The battle between crypto exchange Coinbase and the U.S. Securities and Exchange Commission (SEC) has intensified, with Coinbase accusing the regulator of making decisions about alleged legal violations “on the fly”. The accusations were made in response to a Wells Notice, a formal warning from the SEC that the Enforcement Division found sufficient evidence of lawbreaking that it may recommend a lawsuit against the exchange.
Coinbase’s response to the SEC’s warning is centered on the idea that cryptocurrencies listed on the exchange are not securities, which is in stark contrast to the claims made by SEC Chair Gary Gensler, who has repeatedly stated that most digital assets meet the standards of a security under federal law. The SEC claims that Coinbase’s staking service, Prime and Wallet products, and its general listing process may all violate federal securities law.
In a video released earlier this month, Gensler reiterated his view that crypto intermediaries must register as regulated entities in the U.S. He argued that intermediaries for investment contracts, such as exchanges, brokers, dealers, and clearinghouses, must comply with securities laws and register with the SEC. However, Coinbase argued that the SEC does not have the authority to demand that the exchange agrees that virtually all digital assets listed on its platform are securities or overhaul its entire business model to register as a national securities exchange and clearing agency.
Coinbase has already obtained both a broker-dealer and alternative trading system (ATS) but requires approval from the SEC and Financial Industry Regulatory Authority (FINRA) to operate them. The exchange has 45 money transmitter licenses, a New York BitLicense, and a designated contract market.
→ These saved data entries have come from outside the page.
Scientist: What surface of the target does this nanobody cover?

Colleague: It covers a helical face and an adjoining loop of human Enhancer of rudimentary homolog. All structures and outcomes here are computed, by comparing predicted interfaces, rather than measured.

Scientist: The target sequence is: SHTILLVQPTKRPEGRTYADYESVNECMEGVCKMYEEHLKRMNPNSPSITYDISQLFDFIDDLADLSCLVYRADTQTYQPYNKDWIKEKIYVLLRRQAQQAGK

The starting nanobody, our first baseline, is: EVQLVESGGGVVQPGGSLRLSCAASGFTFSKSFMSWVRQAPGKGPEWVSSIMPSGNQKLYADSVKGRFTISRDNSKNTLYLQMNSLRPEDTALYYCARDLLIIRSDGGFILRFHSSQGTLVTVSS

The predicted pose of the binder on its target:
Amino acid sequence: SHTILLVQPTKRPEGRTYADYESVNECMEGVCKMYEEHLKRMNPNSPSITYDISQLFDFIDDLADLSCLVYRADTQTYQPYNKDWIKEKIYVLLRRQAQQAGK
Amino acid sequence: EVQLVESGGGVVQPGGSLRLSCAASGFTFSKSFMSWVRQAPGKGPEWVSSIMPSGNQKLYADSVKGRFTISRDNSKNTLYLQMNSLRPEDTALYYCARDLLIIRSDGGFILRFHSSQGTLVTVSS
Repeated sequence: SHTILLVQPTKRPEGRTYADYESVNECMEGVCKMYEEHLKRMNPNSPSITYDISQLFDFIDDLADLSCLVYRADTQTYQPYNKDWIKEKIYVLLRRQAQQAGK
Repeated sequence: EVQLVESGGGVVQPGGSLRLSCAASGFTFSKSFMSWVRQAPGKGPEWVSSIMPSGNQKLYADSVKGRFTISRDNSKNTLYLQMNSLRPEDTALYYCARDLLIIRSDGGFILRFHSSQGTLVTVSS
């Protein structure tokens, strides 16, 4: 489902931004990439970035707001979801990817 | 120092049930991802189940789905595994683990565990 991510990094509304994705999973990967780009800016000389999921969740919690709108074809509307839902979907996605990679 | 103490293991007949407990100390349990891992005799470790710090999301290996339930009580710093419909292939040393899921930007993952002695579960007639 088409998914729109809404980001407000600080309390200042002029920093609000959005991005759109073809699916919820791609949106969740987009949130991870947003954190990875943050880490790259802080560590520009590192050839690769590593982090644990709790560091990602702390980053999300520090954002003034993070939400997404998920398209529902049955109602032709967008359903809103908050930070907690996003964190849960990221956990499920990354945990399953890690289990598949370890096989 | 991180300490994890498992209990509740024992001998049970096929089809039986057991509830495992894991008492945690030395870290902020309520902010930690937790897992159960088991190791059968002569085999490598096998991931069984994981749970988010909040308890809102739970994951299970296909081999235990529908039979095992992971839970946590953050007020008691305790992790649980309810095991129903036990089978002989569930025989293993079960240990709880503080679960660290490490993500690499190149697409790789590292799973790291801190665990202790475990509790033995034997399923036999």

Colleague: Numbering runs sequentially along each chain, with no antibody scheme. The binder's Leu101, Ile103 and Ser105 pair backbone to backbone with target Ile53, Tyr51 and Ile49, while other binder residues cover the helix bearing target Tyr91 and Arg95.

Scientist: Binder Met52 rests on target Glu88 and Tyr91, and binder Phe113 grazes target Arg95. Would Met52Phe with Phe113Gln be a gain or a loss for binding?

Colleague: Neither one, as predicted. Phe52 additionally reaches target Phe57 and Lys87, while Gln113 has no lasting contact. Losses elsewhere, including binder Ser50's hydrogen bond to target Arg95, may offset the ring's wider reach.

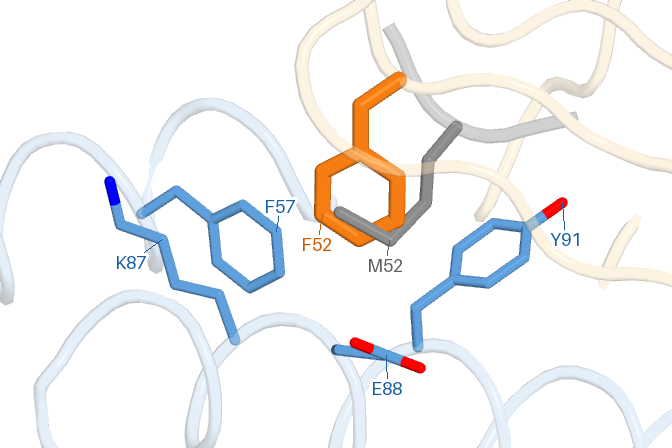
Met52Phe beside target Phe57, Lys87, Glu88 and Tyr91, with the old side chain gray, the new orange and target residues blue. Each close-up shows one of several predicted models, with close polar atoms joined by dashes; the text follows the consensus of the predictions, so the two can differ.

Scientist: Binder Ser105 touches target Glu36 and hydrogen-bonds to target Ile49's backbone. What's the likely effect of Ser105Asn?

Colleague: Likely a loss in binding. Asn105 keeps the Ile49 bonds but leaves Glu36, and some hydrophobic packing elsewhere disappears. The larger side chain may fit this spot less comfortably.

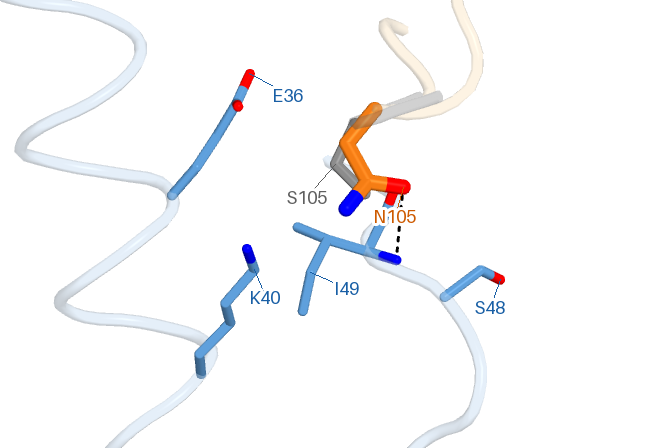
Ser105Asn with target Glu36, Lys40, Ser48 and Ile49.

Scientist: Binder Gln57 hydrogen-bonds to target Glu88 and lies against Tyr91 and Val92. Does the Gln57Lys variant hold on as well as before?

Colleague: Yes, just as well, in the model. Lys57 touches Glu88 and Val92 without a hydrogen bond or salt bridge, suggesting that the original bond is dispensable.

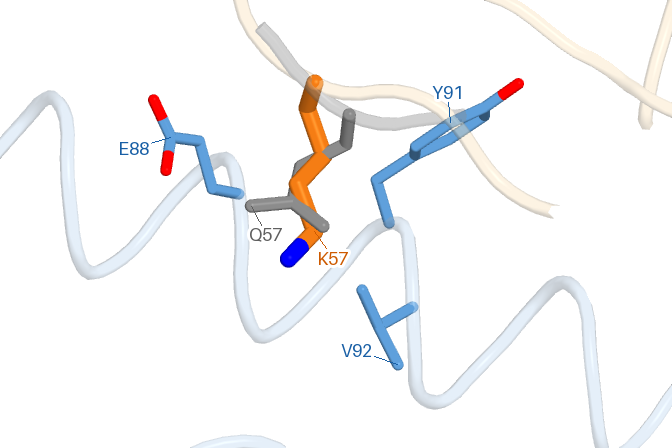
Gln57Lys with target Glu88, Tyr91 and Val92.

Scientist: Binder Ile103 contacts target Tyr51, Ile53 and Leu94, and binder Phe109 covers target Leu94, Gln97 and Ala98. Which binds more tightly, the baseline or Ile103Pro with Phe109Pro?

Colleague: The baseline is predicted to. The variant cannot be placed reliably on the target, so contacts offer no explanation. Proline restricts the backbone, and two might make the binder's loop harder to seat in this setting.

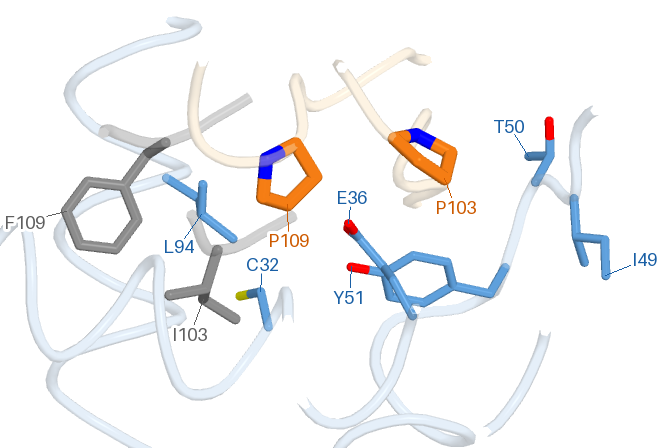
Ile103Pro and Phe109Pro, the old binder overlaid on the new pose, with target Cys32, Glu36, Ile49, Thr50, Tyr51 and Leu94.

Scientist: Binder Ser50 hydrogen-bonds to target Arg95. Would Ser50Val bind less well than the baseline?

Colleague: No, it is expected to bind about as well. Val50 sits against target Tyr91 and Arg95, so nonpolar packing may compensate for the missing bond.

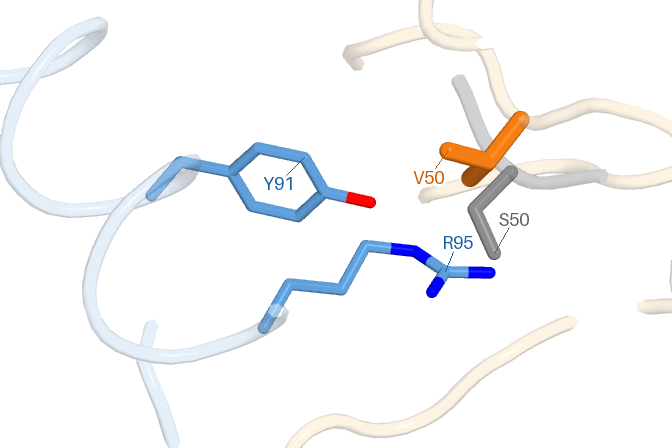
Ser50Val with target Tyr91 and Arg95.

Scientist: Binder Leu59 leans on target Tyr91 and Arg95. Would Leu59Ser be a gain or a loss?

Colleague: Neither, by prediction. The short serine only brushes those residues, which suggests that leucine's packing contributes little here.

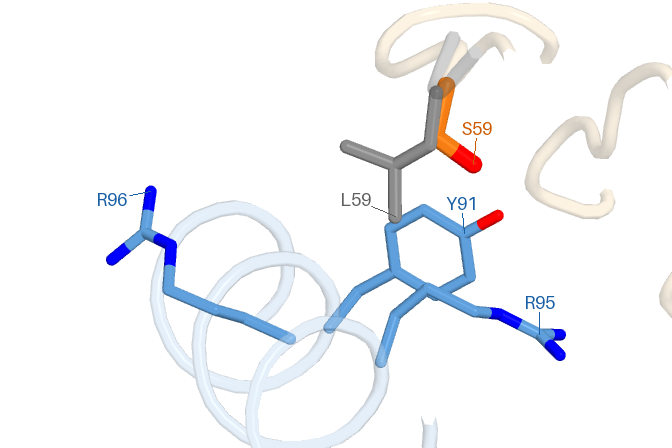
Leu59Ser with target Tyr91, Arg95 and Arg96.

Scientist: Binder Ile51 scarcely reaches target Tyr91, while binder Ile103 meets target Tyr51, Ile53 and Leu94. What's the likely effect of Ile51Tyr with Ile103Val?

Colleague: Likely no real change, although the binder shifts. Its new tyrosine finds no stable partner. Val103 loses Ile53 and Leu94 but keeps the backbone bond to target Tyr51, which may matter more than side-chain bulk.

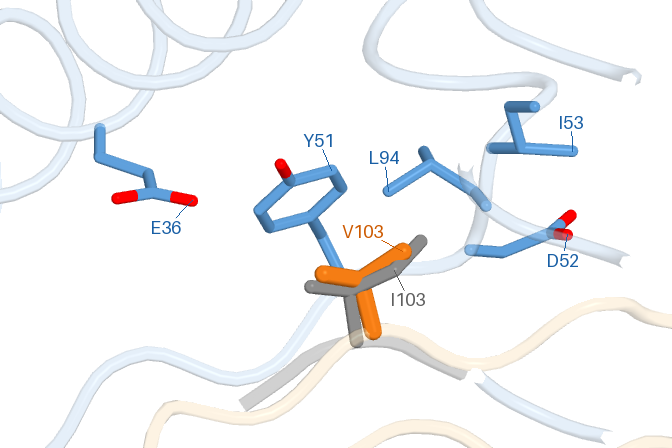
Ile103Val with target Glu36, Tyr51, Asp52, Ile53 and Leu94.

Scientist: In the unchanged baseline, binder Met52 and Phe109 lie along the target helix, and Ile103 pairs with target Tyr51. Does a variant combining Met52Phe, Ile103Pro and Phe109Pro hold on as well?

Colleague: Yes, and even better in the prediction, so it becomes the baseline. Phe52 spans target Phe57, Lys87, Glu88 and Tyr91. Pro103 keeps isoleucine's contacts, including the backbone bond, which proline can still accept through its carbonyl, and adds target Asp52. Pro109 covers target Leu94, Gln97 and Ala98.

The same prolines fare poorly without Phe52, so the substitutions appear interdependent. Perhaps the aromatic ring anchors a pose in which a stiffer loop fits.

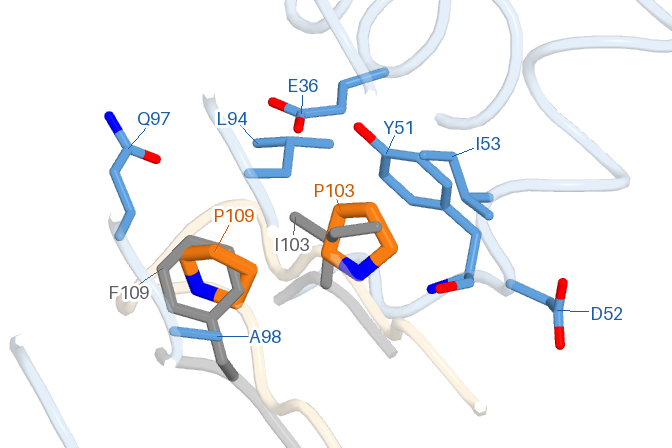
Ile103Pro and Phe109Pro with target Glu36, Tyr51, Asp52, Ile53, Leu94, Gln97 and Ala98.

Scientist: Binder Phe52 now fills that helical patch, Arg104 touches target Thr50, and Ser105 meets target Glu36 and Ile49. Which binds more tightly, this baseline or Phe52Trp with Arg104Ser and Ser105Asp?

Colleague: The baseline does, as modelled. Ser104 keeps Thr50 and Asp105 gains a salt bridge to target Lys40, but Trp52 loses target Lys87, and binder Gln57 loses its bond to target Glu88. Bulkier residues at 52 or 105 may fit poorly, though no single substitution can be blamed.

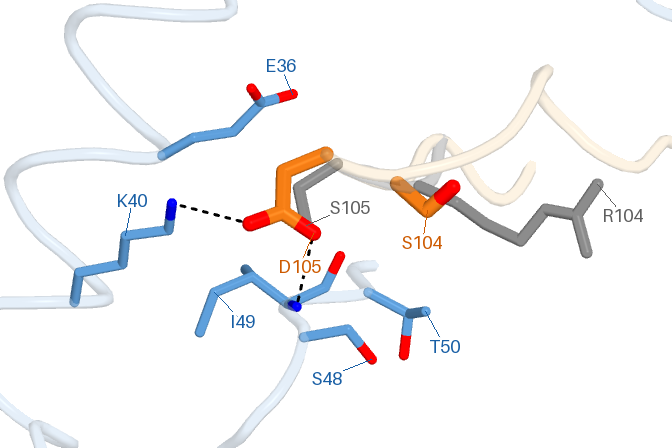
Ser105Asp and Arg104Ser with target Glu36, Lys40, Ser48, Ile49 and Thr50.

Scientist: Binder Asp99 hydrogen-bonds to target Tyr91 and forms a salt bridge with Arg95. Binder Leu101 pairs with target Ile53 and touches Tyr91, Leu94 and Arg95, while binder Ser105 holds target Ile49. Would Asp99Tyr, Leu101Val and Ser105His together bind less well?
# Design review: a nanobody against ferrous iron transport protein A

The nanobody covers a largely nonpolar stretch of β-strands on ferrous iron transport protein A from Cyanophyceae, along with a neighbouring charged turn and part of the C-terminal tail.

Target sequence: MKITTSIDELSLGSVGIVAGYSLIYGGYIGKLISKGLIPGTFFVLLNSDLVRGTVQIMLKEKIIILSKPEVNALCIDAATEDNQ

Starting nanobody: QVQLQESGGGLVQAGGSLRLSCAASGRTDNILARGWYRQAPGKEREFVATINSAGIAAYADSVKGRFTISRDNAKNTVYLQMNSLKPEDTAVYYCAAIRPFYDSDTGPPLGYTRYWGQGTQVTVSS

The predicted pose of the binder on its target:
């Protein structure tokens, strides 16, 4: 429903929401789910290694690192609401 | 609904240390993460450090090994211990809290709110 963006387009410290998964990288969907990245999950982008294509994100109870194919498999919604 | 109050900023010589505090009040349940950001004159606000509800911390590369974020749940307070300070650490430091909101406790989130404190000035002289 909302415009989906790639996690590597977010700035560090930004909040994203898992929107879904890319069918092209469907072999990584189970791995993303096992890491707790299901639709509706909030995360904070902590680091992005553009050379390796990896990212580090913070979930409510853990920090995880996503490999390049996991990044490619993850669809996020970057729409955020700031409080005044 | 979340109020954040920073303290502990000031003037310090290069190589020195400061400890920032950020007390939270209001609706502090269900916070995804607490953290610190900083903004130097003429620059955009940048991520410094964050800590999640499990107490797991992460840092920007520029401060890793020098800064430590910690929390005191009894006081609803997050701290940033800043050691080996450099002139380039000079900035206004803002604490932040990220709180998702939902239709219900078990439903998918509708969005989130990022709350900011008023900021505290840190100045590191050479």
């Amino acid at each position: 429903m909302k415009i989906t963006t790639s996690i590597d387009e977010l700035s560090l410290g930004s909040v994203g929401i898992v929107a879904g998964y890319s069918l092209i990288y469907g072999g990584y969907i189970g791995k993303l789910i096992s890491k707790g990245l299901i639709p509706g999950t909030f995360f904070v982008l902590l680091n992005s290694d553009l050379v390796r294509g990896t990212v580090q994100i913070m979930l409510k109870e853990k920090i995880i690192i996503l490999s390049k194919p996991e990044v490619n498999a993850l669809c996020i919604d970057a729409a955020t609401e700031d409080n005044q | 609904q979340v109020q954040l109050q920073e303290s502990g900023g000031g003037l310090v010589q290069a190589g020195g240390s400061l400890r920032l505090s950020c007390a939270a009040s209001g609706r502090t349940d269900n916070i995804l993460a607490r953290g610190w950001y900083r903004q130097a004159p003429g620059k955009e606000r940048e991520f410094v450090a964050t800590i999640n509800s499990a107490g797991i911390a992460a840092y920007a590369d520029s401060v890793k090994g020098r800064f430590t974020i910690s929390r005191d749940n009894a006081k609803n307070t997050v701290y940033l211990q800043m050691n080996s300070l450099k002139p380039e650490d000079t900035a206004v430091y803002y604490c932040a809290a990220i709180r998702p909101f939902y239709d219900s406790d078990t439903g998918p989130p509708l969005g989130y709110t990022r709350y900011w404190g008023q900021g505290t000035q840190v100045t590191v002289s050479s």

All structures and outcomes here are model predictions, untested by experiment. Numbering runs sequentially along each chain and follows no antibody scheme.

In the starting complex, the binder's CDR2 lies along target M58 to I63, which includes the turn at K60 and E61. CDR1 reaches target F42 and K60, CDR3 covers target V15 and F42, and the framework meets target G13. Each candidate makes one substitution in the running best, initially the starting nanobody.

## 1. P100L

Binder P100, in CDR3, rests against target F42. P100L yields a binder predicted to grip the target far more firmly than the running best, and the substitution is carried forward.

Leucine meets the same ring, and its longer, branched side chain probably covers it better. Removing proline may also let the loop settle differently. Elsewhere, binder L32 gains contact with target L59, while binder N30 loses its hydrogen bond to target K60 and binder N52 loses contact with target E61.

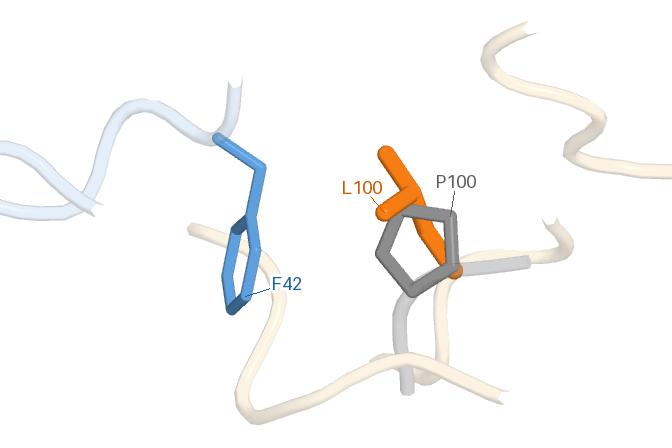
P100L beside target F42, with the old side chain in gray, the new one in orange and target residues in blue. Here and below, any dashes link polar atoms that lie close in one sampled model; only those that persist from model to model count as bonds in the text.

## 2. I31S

The exchange has also asked the SEC a number of questions, including those about its asset listing process, the Wallet product, and its staking services. Coinbase claims that it provided information in response to SEC staff questions about these products, but “the staff raised no concerns during” meetings about the products.
According to Coinbase, the SEC has shifted its position on what assets qualify as securities, and the exchange has requested further rulemaking from the regulator to clarify how it sees digital assets as securities.
“We're fully preparing for litigation, just to be very clear, and have been doing so for some time. I always remain optimistic that cooler heads will prevail, but you should not be under any illusion that we are holding out any hope that somehow the SEC will change its mind,” said General Counsel Paul Grewal.
The exchange also argued that it did not receive “fair notice” from the regulator about the enforcement action, stating repeatedly in the document that “one media statement by a member of the Commission is not policy guidance.”
The benefit of a Wells response is that the five SEC commissioners will have both the Enforcement Division’s argument and the company’s response when they decide how to vote. Any SEC enforcement action will need a majority of the five commissioners to vote in favor.
The accusations made by Coinbase come as the SEC tightens its grip on the cryptocurrency industry. In recent months, the regulator has issued warnings to crypto firms and launched investigations into several companies, including Binance, the world's largest cryptocurrency exchange by trading volume. The SEC has also delayed its decision on approving a bitcoin exchange-traded fund (ETF).
The increasing regulatory scrutiny of the crypto industry reflects growing concerns over the risks associated with cryptocurrencies. Critics argue that cryptocurrencies are unregulated and volatile, making them an easy target for fraudsters and scammers. However, supporters of cryptocurrencies argue that they are a vital tool for financial inclusion and innovation.
The outcome of the battle between Coinbase and the SEC is likely to have significant implications for the crypto industry. If the SEC succeeds in its enforcement action against Coinbase, it could set a precedent for other exchanges and crypto firms. On the other hand, if Coinbase prevails, it could be seen as a victory for the crypto industry and provide some regulatory clarity.
Regardless of the outcome, it's important to note that the regulatory landscape for the crypto industry is still developing and evolving. Many countries are still figuring out how to regulate and classify cryptocurrencies, and the rules and regulations are often different depending on the jurisdiction.
In the United States, the SEC has taken a more cautious approach towards cryptocurrencies, particularly with regards to initial coin offerings (ICOs) and the classification of certain cryptocurrencies as securities. This has resulted in a number of enforcement actions against crypto firms and exchanges in recent years.
However, there have also been some positive developments in the US regulatory landscape for cryptocurrencies. For example, the Office of the Comptroller of the Currency (OCC) recently issued a letter stating that banks can now offer crypto custody services to their customers.
Overall, it's clear that the crypto industry is still in the process of navigating a complex regulatory environment. The outcome of the Coinbase-SEC battle will be an important data point, but it's only one piece of a larger puzzle.